Locate the line with "Heavy G54R, with" in the material. Copy that line and each one after it, through the last, exactly and with nothing else.

>>

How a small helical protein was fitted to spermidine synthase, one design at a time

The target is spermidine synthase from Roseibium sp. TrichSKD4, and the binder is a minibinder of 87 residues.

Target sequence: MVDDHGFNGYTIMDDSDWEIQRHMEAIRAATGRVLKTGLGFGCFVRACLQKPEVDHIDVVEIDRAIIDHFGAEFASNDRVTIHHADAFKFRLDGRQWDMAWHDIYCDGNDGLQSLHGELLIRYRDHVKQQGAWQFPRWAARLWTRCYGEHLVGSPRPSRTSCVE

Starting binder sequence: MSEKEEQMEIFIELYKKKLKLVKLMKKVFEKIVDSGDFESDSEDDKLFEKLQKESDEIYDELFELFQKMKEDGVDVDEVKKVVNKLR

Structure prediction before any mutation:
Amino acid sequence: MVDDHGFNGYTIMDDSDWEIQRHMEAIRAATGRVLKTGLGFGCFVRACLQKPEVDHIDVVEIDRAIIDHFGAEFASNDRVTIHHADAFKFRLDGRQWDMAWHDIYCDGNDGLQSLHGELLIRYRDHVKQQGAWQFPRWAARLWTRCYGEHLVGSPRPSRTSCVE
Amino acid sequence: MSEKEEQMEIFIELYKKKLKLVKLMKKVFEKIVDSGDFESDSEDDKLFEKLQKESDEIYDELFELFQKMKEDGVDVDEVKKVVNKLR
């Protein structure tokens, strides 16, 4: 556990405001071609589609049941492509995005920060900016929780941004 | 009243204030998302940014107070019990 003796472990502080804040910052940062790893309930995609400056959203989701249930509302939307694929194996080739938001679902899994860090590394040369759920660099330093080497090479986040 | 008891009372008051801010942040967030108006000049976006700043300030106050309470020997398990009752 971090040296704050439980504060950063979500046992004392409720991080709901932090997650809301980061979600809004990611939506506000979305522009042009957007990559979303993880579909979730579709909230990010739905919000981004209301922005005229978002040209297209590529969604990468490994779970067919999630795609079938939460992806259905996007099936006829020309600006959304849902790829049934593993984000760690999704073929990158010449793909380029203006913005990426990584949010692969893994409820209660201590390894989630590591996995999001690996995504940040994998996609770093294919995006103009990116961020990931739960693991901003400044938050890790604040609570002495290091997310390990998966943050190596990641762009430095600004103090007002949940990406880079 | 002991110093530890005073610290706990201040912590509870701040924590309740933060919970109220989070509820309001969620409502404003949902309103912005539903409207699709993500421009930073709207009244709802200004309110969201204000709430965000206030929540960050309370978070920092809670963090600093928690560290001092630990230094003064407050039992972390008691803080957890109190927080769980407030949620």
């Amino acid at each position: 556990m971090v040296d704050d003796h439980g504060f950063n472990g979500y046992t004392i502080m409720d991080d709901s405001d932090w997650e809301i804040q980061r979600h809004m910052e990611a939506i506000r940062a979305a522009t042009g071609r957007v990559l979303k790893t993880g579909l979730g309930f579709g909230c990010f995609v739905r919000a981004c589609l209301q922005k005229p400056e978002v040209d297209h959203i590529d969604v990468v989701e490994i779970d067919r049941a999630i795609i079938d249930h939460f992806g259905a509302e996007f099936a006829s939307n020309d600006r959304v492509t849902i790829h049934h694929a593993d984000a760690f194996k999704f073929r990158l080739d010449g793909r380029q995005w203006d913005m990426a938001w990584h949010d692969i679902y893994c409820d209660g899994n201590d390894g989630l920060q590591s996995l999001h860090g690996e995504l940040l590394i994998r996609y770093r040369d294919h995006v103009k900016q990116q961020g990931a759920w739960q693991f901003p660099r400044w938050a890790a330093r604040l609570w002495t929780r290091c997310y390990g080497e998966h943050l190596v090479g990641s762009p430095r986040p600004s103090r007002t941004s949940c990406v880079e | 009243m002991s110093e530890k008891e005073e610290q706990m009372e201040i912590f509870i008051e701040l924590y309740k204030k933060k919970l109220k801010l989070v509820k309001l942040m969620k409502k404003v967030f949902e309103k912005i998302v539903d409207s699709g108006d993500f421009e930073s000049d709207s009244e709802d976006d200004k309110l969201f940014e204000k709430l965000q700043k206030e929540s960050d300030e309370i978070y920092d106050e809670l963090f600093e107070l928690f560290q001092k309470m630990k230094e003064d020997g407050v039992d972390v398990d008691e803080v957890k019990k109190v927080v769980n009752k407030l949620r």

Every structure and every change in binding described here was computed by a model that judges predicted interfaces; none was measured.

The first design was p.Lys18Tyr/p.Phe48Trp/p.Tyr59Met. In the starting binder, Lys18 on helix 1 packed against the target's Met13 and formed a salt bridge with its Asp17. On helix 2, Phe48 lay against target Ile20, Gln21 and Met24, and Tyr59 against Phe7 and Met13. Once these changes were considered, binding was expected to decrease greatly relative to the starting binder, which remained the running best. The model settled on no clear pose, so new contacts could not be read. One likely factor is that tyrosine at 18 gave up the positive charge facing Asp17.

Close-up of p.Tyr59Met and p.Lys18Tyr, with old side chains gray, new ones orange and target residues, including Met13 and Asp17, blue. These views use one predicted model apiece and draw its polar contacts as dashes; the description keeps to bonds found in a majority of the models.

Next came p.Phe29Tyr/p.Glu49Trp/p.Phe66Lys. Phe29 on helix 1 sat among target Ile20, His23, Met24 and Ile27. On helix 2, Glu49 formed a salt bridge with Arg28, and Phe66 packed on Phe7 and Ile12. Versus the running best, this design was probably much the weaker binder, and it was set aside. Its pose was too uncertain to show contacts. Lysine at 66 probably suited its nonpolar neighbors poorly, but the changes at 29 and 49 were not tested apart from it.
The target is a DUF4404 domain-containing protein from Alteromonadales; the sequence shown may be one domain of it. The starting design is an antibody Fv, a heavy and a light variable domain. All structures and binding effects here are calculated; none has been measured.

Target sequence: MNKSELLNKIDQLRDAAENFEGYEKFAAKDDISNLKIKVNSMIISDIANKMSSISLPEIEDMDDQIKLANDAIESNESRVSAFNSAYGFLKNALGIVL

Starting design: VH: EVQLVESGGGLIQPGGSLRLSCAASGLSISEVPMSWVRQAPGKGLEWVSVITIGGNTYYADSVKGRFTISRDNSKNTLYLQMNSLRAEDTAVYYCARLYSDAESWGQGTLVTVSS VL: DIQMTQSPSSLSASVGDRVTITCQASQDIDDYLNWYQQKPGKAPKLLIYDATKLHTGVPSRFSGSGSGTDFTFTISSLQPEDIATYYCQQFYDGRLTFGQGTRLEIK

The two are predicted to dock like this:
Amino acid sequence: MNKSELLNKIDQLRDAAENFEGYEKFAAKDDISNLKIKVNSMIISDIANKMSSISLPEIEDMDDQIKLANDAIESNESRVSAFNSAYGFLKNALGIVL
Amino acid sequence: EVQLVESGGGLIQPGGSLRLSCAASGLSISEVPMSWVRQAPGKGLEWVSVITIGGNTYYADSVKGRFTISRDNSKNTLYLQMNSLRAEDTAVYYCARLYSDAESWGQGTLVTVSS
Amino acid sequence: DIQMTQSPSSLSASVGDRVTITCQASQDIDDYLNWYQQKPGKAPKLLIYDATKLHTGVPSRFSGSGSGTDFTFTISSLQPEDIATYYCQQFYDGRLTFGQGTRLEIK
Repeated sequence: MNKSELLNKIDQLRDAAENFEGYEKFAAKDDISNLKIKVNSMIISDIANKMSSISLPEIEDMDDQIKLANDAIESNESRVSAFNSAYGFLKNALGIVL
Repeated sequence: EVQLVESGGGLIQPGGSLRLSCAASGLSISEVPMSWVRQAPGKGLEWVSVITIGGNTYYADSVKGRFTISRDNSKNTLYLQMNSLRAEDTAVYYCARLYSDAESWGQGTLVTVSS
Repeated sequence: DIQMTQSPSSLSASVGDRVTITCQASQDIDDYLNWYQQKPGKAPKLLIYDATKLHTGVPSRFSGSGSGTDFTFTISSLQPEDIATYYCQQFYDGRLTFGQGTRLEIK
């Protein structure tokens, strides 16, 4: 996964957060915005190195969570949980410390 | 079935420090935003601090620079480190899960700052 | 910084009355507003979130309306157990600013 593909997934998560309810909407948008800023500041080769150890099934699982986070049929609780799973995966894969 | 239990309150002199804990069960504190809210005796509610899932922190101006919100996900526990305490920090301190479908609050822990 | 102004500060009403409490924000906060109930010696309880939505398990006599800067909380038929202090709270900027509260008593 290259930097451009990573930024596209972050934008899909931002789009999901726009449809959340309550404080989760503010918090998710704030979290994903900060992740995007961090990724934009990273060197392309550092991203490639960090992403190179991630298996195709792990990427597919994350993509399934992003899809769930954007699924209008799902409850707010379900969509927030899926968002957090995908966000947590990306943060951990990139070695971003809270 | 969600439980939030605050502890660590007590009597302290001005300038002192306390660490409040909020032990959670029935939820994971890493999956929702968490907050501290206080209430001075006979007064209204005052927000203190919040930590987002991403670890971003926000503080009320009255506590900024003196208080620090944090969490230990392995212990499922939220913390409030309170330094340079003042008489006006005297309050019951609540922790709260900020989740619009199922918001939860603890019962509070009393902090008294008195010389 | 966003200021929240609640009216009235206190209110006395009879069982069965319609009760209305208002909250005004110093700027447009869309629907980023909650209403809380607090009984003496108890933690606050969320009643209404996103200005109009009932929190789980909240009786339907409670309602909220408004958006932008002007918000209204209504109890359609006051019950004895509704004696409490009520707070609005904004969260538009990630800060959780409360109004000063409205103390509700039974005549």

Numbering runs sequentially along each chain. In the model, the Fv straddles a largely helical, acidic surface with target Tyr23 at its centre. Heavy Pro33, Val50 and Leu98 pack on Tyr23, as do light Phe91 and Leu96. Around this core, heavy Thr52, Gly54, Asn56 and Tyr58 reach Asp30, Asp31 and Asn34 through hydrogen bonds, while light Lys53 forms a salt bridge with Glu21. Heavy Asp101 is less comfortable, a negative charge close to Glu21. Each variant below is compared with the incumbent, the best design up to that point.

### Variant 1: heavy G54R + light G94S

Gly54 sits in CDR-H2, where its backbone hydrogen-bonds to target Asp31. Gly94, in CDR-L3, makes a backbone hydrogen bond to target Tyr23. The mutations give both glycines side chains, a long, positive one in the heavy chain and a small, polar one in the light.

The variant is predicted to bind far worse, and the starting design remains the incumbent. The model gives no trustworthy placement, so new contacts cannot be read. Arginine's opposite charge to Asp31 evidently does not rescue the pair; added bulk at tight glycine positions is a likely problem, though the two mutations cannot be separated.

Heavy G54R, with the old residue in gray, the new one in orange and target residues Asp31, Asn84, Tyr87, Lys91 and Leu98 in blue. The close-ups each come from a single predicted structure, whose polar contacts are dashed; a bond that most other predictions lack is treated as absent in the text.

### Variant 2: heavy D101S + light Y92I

<<

REPLY TO THE TASK:
Heavy G54R, with the old residue in gray, the new one in orange and target residues Asp31, Asn84, Tyr87, Lys91 and Leu98 in blue. The close-ups each come from a single predicted structure, whose polar contacts are dashed; a bond that most other predictions lack is treated as absent in the text.

### Variant 2: heavy D101S + light Y92I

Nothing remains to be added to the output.